Mohon tunggu...
Yonathan Christanto
Yonathan Christanto Mohon Tunggu... Penulis - Karyawan Swasta

Moviegoer | Best in Specific Interest Kompasiana Awards 2019

Selanjutnya

Tutup

Film Pilihan

"Black Mirror: Season 5", Lanjutan Antologi Distopia dengan Pendekatan Isu Sosial yang Relevan

19 Juni 2019   17:07 Diperbarui: 19 Juni 2019   17:20 185
+
Laporkan Konten
Laporkan Akun
Kompasiana adalah platform blog. Konten ini menjadi tanggung jawab bloger dan tidak mewakili pandangan redaksi Kompas.

Selain Chernobyl dan juga When They See Us yang saat ini masuk dalam topik obrolan teratas para penggemar serial televisi, Black Mirror yang sudah masuk di musim ke-5 nya pun masih jadi bahasan yang menarik untuk diikuti. Selain karena 3 episode terbarunya yang memiliki ide cerita cukup segar, kehadiran musim barunya yang hadir tak lama setelah Event Special Black Mirror: Bandersnatch yang cukup mendapat respon positif, membuat serial ini cukup dinanti oleh fans setianya.

Ditayangkan pertama kali di tahun 2011, Black Mirror langsung menyita perhatian lewat episode perdananya yang berjudul The National Anthem. Sajian satir dalam balutan political thriller nya yang kelam namun juga sarat isu sosial, membuat episode ini menjadi pembuka yang pas untuk memperkenalkan apa itu Black Mirror.

Barstoolsports.com
Barstoolsports.com
Sekadar informasi bagi yang belum pernah menyaksikan Black Mirror sebelumnya, Black Mirror adalah serial televisi rekaan Charlie Brooker yang diproduksi Netflix, dimana menyajikan antologi kisah tentang hubungan manusia dengan teknologi dalam latar waktu yang tak jauh dari sekarang hingga latar dunia futuristik. 

Narasinya bukan hanya menggambarkan mengenai hal buruk apa yang bisa terjadi antara manusia dan teknologi, namun apa kemungkinan terburuk dari kemungkinan yang paling mungkin terjadi di masa depan terkait teknologi.
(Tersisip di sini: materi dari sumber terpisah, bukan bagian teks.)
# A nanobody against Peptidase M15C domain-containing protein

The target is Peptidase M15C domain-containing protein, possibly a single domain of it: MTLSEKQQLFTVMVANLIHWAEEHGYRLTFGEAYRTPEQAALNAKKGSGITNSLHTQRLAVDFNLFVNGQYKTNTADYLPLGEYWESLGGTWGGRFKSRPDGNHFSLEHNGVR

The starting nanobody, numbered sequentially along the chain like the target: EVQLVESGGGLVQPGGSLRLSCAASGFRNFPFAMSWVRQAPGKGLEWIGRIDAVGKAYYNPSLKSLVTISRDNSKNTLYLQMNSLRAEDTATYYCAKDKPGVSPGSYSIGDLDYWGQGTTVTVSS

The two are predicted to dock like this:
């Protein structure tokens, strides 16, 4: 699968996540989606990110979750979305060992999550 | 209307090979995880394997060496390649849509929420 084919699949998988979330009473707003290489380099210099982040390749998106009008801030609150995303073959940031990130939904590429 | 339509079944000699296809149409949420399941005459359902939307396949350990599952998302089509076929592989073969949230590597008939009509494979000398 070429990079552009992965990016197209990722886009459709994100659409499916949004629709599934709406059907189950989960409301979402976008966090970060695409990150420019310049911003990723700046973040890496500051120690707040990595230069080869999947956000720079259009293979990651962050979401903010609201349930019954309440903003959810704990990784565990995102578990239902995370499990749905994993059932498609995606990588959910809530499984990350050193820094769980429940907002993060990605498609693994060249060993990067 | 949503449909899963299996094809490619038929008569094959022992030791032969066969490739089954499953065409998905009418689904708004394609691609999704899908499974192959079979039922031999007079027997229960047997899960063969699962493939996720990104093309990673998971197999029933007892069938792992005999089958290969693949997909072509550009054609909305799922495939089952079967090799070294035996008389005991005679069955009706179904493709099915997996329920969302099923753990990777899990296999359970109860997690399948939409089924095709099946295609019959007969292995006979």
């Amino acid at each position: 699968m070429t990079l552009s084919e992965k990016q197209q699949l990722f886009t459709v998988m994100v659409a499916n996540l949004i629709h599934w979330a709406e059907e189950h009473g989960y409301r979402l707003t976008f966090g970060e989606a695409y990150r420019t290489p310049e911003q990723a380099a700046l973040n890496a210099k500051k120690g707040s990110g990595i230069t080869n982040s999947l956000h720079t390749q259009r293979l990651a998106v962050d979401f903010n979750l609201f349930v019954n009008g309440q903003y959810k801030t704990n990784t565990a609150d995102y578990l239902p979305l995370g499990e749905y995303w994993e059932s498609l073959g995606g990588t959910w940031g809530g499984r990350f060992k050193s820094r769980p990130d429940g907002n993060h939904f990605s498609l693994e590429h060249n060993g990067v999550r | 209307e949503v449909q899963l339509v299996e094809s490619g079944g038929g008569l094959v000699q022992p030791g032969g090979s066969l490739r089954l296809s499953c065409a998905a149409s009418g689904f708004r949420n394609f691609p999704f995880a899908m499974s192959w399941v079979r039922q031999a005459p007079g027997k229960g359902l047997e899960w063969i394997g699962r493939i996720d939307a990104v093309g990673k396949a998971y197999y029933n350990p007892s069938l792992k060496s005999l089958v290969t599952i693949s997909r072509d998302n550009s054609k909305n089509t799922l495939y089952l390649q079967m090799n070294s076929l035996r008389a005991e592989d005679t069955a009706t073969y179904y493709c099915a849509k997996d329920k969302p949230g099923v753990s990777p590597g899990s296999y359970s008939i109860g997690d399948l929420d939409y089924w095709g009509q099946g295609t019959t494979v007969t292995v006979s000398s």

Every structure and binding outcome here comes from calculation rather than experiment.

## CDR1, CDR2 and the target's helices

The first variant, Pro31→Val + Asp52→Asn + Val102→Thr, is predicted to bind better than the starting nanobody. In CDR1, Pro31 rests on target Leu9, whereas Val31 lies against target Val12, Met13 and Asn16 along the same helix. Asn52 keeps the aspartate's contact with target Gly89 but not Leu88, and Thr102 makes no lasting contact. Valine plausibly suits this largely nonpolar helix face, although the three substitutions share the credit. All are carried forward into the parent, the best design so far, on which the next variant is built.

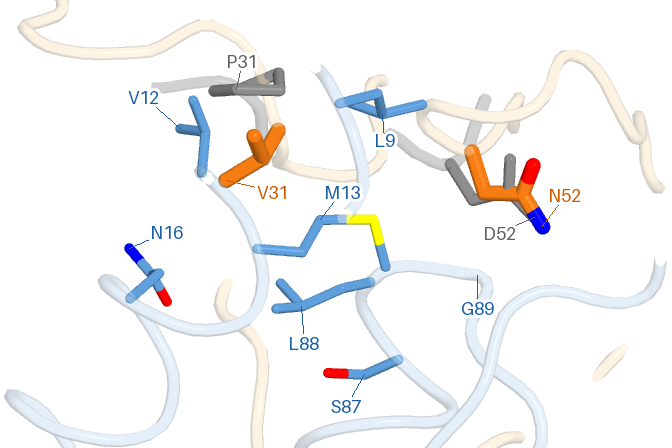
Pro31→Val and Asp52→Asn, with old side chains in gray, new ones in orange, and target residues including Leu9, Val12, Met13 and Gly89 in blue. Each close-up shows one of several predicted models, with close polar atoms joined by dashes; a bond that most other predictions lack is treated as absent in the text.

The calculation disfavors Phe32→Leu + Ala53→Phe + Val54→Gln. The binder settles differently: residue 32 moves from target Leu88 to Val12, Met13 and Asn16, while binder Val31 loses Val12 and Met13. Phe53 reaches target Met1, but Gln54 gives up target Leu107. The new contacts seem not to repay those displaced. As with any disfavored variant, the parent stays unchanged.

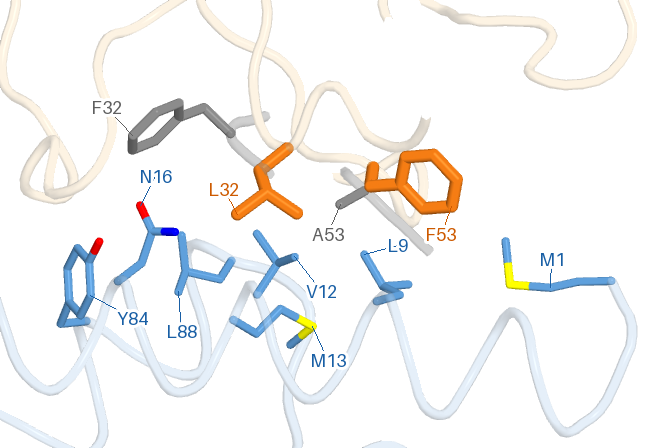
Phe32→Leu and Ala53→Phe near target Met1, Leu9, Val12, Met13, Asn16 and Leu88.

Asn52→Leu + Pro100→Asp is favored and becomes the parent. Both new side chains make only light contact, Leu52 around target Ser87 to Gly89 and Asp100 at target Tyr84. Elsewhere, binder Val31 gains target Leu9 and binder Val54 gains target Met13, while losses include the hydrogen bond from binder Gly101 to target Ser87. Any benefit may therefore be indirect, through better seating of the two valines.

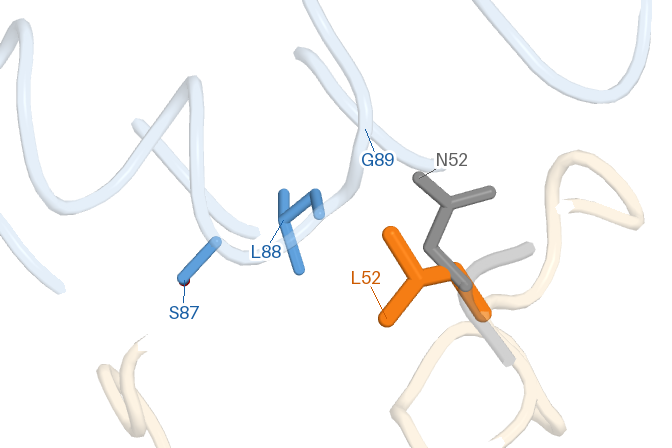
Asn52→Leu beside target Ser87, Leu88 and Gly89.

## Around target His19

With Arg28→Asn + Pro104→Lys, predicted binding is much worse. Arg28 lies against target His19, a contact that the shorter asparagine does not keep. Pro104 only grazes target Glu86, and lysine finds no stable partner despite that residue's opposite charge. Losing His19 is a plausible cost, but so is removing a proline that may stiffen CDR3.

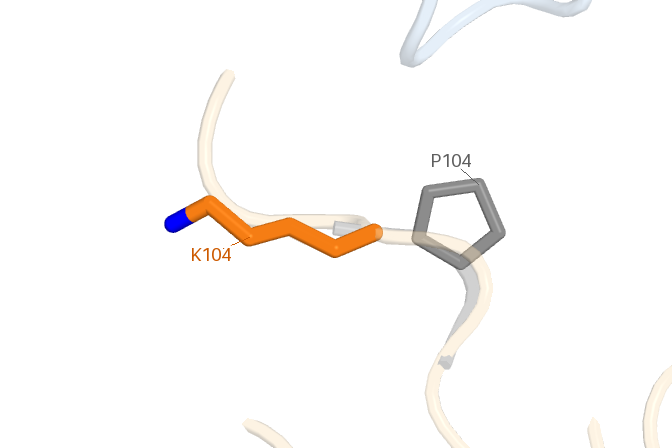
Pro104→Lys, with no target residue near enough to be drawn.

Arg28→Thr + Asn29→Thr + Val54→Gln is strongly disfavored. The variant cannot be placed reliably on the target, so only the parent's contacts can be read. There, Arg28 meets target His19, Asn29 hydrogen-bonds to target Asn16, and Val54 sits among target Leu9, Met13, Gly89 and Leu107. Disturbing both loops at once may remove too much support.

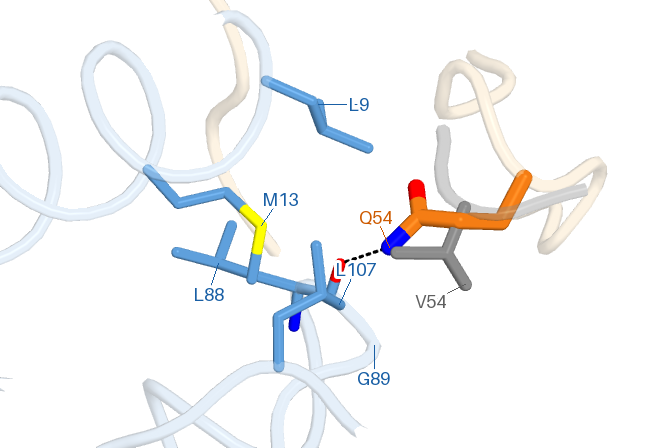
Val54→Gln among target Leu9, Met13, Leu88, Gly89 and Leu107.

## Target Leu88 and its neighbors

Terkesan menyeramkan namun di satu sisi juga relevan.

Memiliki sedikit episode tiap seasonnya (sekitar 3-6 episode per season), Black Mirror pun menjadi serial yang cocok dinikmati dalam metode binge watching(menonton berkelanjutan) khas Netflix. Dan di season 5 nya kali ini, Black Mirror kembali menyajikan 3 episode yang tak kalah menarik dari musim-musim sebelumnya.

Lantas, harus stream atau skip kah serial ini? Yuk, kita masuk ke pembahasan 3 episodenya.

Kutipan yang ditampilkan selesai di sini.